Les problèmes d'accès et de contamination de l’eau potable sont particulièrement manifestes sur les réserves autochtones. À tout moment, il y a au Canada près d’une soixantaine d’avis à long terme (émis depuis plus d’un an) sur la qualité de l’eau dans les communautés autochtones. Plus d'une quarantaine concernent les membres des Premières Nations de l’Ontario.

Les cours d'eau approvisionnant les communautés autochtones ont régulièrement été la cible de polluants industriels. C’est le cas de la papetière Dryden Chemical qui a causé un empoisonnement de l’eau potable en déversant 9 tonnes de mercure dans la rivière Wabigoon-English dans les années 70. À Maniwaki en Outaouais, où habite une communauté algonquine, l’uranium contamine l’eau souterraine depuis des décennies.

Dans d’autres communautés autochtones, c’est le chlore et les bactéries E. coli qui polluent les sources. Les conséquences physiques et psychologiques sont nombreuses et peuvent être irréversibles: tremblements, problèmes cutanés ou encore diminution des facultés cognitives.

Aux prises avec la contamination des nappes phréatiques ou du réseau d'aqueduc, l'absence ou la défectuosité de ce dernier ou l'absence d'un système de filtration de l'eau, des dizaines de milliers d'autochtones à travers le pays doivent se déplacer des kilomètres avec des cruches pour obtenir de l'eau. Pour les communautés autochtones, la contamination et le manque d'accès à l’eau viennent s’ajouter à de nombreux autres problèmes sociaux, historiquement causés et entretenus par le capitalisme canadien.
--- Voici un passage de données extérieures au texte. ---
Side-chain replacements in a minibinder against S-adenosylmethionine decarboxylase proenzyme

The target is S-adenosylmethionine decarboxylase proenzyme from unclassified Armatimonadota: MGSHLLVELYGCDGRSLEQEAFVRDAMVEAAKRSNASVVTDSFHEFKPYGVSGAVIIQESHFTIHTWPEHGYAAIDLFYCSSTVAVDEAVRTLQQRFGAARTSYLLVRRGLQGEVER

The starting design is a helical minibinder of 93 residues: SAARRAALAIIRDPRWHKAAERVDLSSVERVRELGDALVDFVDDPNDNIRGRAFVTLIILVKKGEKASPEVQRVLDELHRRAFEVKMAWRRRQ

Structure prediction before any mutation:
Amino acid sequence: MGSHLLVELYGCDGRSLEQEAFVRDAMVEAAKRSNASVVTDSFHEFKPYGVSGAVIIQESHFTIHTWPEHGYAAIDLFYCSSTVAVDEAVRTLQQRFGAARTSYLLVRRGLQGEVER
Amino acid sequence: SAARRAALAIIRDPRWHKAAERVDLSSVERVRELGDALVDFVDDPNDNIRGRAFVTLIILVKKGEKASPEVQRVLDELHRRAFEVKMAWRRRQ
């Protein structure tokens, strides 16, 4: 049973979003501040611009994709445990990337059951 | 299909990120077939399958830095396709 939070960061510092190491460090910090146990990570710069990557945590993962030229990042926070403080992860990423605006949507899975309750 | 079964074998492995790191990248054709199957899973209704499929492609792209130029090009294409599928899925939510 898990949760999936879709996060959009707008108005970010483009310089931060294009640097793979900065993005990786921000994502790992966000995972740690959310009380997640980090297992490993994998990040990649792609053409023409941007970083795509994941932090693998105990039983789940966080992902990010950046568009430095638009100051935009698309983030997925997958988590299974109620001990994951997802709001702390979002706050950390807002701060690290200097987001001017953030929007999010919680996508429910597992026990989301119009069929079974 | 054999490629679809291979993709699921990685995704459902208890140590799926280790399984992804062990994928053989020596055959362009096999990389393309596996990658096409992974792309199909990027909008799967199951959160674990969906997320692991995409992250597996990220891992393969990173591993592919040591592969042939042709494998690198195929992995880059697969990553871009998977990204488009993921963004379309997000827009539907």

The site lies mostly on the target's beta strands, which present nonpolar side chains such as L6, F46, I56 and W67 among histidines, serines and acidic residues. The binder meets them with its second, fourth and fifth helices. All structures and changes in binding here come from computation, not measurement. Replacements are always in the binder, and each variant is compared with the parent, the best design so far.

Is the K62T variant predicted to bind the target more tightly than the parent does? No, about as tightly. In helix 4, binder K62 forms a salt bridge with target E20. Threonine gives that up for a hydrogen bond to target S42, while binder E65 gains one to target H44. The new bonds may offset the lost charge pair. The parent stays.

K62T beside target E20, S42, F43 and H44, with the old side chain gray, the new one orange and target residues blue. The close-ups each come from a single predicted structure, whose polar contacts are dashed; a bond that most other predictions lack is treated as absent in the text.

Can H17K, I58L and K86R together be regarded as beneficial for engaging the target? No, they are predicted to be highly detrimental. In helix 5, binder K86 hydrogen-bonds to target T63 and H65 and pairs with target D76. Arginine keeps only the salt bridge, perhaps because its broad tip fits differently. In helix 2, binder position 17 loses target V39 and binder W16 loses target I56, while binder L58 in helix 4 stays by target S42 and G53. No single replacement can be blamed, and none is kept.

Le gouvernement canadien n’a aucune difficulté à financer massivement son armée, mettant discrètement de côté en 2019 près de 100 milliards de dollars pour le renouvellement des avions de combat canadiens et l’achat de 15 bateaux de guerre. Mais seulement quelques milliards sont prévus pour résoudre la toxicité de l’eau potable qui sévit, dans certaines municipalités, depuis plus de 50 ans.
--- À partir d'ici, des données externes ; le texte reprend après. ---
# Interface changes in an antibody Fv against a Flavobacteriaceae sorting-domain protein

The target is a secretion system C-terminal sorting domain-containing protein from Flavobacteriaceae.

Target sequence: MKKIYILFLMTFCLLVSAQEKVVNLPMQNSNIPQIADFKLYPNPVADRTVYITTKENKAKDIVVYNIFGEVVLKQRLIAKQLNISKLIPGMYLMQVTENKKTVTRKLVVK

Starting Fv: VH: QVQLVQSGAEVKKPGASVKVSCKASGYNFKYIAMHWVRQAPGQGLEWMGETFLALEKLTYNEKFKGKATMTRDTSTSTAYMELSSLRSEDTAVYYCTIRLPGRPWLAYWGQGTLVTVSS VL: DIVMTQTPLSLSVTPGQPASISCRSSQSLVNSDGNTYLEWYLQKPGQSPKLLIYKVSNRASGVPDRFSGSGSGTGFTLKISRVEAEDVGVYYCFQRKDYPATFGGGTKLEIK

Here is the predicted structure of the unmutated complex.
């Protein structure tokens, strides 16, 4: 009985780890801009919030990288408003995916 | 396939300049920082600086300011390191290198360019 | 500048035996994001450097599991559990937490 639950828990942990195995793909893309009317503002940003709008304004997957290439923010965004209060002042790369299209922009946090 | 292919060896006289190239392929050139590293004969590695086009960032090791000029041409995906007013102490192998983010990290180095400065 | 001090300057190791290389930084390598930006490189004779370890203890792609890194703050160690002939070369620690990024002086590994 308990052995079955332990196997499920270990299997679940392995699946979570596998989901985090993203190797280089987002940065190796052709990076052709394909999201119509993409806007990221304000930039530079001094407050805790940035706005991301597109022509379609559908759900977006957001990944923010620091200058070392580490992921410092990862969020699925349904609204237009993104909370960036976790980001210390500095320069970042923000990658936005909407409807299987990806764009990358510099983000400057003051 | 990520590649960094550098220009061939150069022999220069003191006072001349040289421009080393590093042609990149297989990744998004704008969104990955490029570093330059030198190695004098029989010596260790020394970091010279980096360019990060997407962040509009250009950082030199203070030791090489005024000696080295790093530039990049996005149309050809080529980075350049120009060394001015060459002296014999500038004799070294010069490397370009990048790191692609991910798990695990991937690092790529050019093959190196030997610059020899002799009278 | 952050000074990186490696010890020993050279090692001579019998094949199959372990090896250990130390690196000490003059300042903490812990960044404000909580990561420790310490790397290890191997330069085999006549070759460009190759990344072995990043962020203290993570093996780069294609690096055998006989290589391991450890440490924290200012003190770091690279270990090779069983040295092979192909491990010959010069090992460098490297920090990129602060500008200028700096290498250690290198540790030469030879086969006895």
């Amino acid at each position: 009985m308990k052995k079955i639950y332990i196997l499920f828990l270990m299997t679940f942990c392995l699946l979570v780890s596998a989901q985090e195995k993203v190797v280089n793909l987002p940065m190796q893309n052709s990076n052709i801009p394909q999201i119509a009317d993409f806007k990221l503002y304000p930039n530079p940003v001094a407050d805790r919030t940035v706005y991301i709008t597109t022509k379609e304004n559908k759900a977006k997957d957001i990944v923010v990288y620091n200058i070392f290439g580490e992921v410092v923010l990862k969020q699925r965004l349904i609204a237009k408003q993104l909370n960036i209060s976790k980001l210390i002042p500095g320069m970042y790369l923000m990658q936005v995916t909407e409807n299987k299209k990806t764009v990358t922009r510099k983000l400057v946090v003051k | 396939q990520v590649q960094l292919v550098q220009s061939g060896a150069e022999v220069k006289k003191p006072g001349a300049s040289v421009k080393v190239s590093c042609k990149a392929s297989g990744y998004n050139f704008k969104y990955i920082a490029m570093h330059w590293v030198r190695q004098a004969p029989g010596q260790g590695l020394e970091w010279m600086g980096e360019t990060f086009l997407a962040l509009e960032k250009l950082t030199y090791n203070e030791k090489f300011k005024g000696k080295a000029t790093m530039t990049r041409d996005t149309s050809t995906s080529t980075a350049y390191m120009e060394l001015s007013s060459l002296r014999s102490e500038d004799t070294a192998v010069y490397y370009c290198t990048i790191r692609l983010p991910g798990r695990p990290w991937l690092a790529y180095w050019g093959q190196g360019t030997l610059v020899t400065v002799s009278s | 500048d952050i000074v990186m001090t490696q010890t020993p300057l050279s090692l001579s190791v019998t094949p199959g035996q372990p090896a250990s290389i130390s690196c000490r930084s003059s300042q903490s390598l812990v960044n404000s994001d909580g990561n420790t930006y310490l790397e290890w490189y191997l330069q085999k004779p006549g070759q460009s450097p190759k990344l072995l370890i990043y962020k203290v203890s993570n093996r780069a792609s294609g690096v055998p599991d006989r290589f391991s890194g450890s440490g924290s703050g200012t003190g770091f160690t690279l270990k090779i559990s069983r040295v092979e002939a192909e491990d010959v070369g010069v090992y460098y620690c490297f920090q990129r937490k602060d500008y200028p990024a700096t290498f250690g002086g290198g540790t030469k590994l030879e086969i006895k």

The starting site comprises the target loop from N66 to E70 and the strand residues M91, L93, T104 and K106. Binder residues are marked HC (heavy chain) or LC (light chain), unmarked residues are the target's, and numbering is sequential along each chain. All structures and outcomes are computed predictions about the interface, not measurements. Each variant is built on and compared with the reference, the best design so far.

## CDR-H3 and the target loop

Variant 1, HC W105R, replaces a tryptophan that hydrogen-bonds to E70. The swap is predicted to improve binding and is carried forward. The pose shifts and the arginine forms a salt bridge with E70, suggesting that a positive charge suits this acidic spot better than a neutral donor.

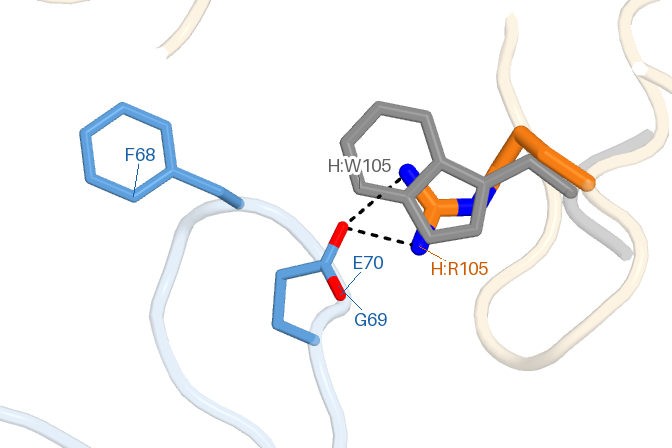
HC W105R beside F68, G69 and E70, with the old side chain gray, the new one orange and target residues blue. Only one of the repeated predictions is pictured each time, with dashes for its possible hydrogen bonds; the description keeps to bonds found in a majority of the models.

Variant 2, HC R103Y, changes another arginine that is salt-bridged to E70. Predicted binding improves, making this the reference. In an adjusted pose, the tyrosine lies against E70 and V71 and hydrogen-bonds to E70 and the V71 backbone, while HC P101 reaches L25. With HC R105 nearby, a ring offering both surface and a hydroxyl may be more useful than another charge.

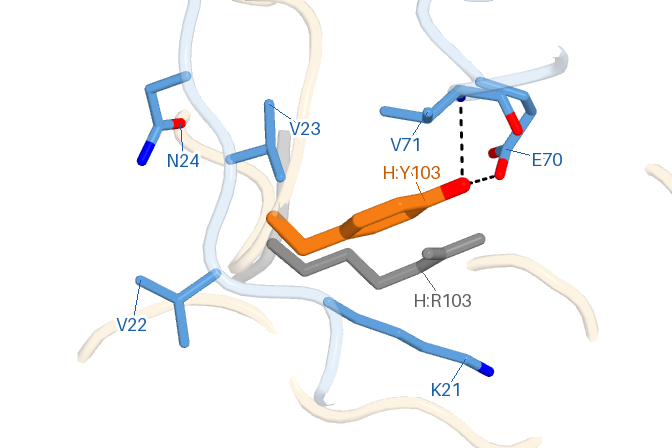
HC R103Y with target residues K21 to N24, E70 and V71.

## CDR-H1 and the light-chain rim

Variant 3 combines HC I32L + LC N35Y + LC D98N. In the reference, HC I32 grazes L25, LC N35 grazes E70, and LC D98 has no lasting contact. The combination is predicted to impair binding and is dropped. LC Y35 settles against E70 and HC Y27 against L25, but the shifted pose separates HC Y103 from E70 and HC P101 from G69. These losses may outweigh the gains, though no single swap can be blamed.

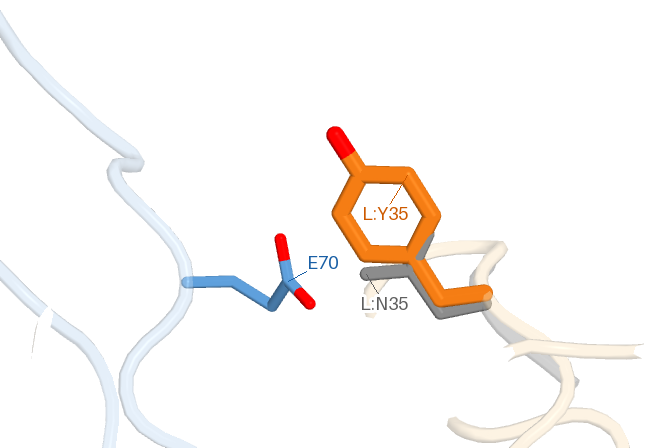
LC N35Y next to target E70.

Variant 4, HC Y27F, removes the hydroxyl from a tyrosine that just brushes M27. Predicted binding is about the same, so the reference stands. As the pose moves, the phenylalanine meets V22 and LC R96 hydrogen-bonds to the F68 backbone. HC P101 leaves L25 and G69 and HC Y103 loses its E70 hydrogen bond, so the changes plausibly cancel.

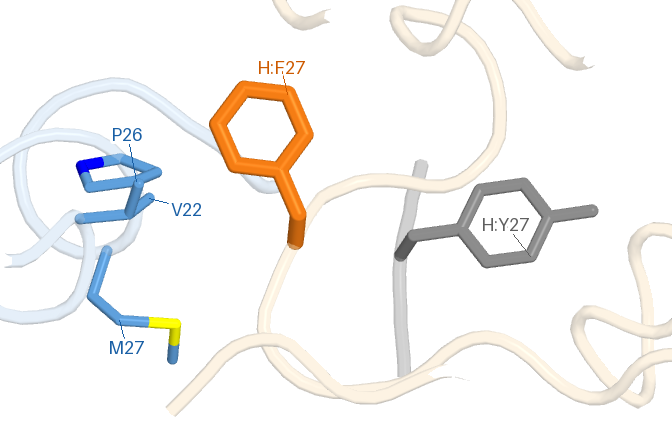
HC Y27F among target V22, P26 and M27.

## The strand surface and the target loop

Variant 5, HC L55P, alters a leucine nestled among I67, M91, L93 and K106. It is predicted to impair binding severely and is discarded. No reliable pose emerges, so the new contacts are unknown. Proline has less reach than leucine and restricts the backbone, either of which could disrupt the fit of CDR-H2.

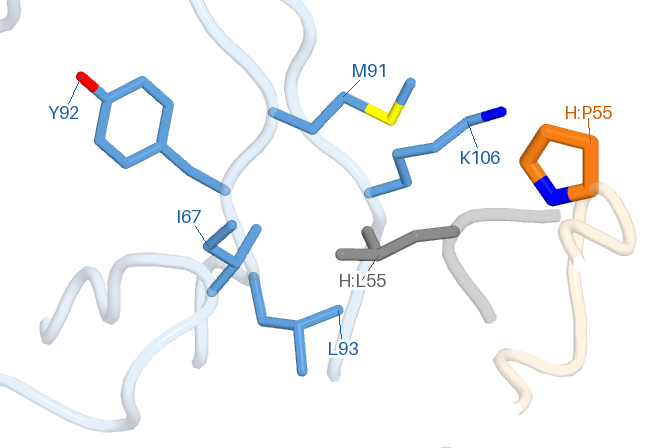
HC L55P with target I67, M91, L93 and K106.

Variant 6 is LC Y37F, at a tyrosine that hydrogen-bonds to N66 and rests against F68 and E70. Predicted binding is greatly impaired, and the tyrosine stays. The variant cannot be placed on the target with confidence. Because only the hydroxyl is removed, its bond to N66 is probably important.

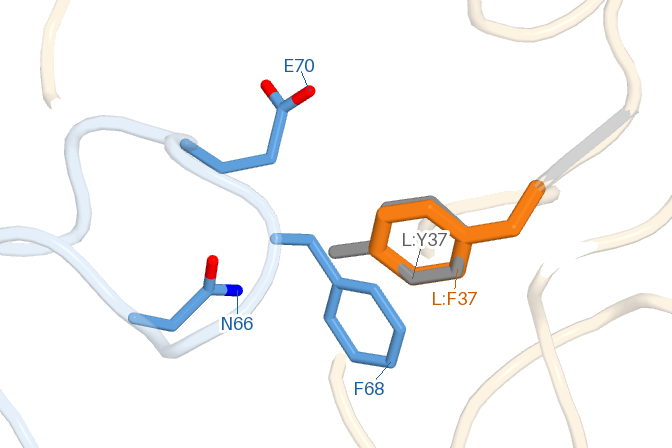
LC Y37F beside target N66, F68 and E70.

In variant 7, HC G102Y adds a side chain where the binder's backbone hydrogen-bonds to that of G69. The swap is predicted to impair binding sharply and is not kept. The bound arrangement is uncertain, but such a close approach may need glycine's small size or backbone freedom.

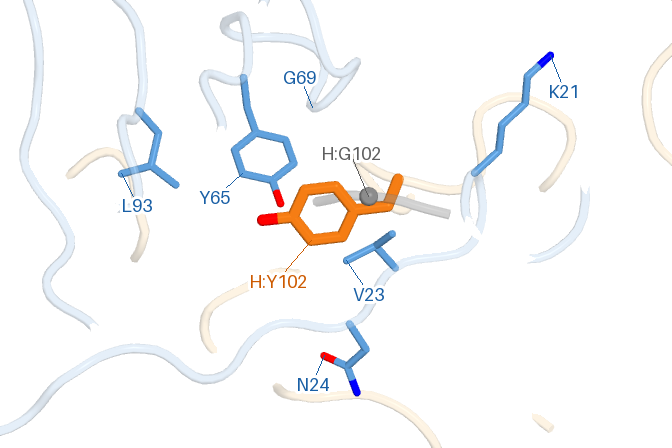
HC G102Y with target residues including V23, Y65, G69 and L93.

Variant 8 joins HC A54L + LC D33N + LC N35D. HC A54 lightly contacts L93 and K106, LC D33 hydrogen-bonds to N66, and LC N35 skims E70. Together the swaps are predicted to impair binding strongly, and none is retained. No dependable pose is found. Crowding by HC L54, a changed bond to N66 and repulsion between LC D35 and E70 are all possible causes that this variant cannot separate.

«Beaucoup de normes sont des compromis à cause des coûts associés», écrit Sébastien Sauvé, professeur de chimie environnementale à l’UdeM. «Va-t-on accepter des réductions du potentiel intellectuel de nos enfants pour faire des économies»?

La réponse de la classe dirigeante canadienne est Oui. La négligence de tous les paliers de gouvernement montre qu’ils voient l’entretien des infrastructures essentielles comme un détournement des ressources qui devraient, selon eux, servir uniquement à gonfler les immenses profits de la grande entreprise et renforcer l’appareil militaire qui défend leurs intérêts dans le monde.